#### [Data for analysis]
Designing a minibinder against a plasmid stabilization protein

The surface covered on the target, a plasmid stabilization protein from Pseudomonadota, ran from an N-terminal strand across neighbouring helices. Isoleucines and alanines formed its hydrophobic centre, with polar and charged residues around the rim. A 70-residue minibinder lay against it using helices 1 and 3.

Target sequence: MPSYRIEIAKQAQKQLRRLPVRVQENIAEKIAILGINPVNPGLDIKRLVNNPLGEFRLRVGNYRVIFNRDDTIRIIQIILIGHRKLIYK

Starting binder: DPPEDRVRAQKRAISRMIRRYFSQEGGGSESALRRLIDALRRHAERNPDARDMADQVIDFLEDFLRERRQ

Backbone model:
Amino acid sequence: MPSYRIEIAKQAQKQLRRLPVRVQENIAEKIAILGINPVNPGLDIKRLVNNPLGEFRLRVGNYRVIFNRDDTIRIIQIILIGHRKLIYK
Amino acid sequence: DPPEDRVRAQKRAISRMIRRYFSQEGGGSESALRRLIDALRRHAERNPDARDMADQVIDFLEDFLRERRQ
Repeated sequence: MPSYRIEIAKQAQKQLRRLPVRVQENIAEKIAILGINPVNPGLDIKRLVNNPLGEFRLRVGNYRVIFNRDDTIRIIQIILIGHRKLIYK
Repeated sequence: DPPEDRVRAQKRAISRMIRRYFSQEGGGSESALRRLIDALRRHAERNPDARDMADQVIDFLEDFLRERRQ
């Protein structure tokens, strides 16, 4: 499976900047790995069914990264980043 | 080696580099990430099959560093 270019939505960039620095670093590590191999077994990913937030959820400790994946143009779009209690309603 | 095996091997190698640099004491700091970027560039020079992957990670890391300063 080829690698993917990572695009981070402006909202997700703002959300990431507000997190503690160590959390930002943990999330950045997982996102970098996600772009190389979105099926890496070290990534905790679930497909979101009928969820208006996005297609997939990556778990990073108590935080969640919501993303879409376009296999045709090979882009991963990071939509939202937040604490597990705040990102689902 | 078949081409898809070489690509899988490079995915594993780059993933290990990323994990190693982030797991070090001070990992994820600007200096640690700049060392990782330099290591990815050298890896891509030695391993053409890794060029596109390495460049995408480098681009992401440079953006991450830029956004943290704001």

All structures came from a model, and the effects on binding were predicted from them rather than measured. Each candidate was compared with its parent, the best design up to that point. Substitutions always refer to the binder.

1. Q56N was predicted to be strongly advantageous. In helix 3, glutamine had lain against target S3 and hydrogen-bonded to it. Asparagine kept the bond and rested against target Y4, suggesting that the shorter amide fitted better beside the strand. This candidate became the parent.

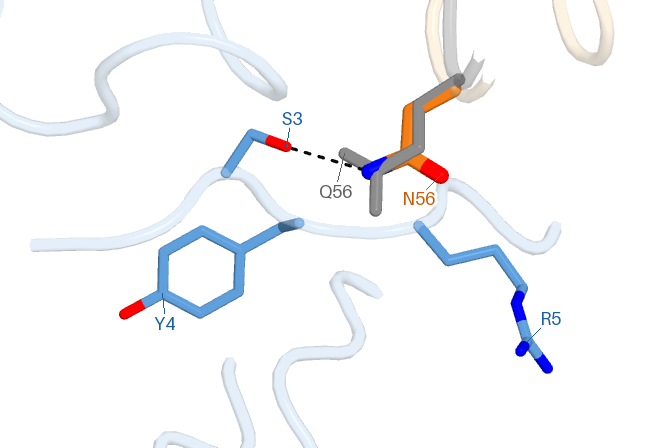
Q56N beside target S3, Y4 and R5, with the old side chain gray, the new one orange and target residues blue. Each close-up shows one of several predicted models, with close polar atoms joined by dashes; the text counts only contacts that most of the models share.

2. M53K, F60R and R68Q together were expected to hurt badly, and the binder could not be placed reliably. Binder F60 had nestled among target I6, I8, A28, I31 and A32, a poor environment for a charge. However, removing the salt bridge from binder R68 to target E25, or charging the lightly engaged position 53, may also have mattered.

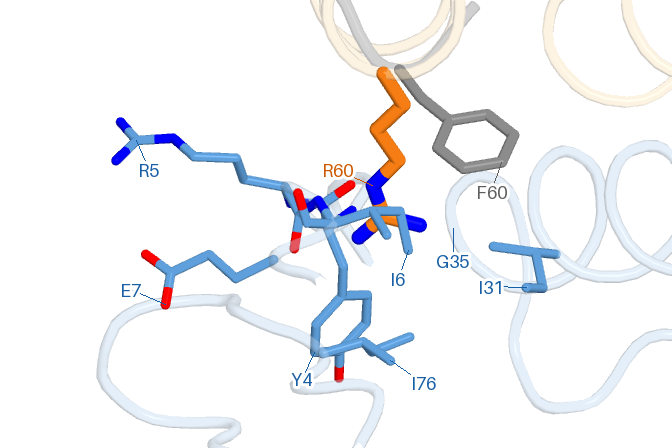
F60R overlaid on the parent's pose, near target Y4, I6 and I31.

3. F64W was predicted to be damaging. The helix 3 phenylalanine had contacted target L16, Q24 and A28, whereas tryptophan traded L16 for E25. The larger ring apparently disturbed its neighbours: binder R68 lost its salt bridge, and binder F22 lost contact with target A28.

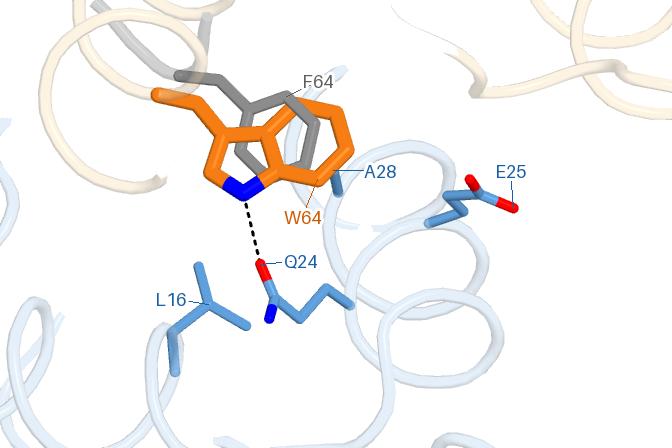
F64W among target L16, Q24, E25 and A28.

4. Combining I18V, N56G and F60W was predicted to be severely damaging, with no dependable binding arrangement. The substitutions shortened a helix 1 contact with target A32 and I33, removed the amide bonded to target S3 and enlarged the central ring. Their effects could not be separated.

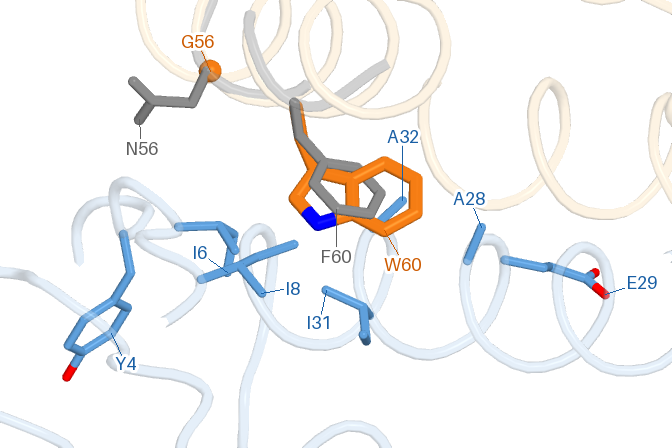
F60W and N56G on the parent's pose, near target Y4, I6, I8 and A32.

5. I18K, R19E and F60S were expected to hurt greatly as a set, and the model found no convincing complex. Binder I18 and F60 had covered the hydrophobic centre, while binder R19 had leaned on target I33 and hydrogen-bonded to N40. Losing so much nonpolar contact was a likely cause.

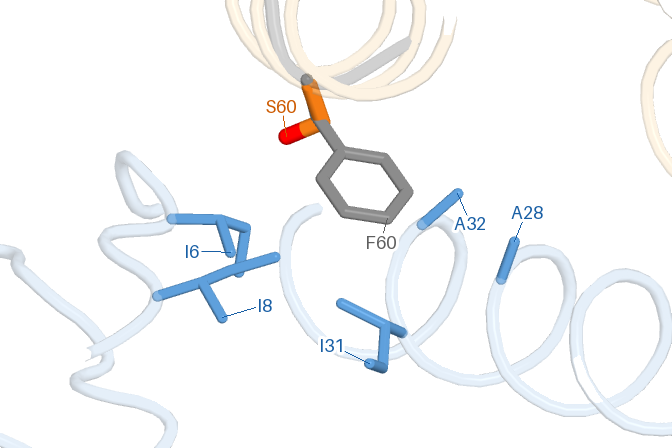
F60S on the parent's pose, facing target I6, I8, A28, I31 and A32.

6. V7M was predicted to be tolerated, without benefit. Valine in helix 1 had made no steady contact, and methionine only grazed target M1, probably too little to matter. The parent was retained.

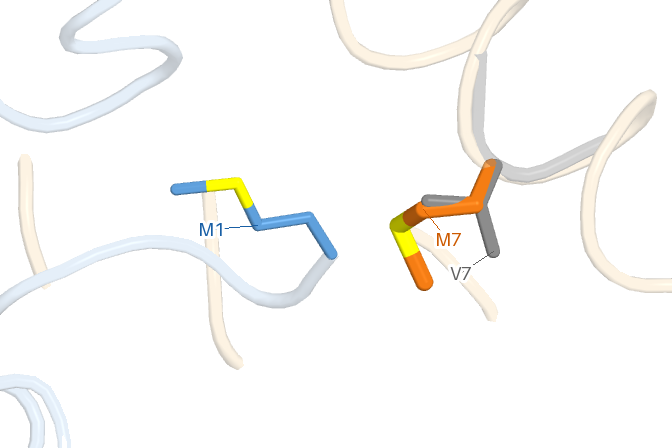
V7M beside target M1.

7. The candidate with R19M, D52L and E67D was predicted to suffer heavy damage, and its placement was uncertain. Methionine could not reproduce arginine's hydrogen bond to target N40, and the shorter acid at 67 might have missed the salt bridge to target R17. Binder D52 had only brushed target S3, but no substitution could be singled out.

#### [Task directions]
Copy out each line of the entries above that holds "effects".

#### [Exercise solution]
All structures came from a model, and the effects on binding were predicted from them rather than measured. Each candidate was compared with its parent, the best design up to that point. Substitutions always refer to the binder.
4. Combining I18V, N56G and F60W was predicted to be severely damaging, with no dependable binding arrangement. The substitutions shortened a helix 1 contact with target A32 and I33, removed the amide bonded to target S3 and enlarged the central ring. Their effects could not be separated.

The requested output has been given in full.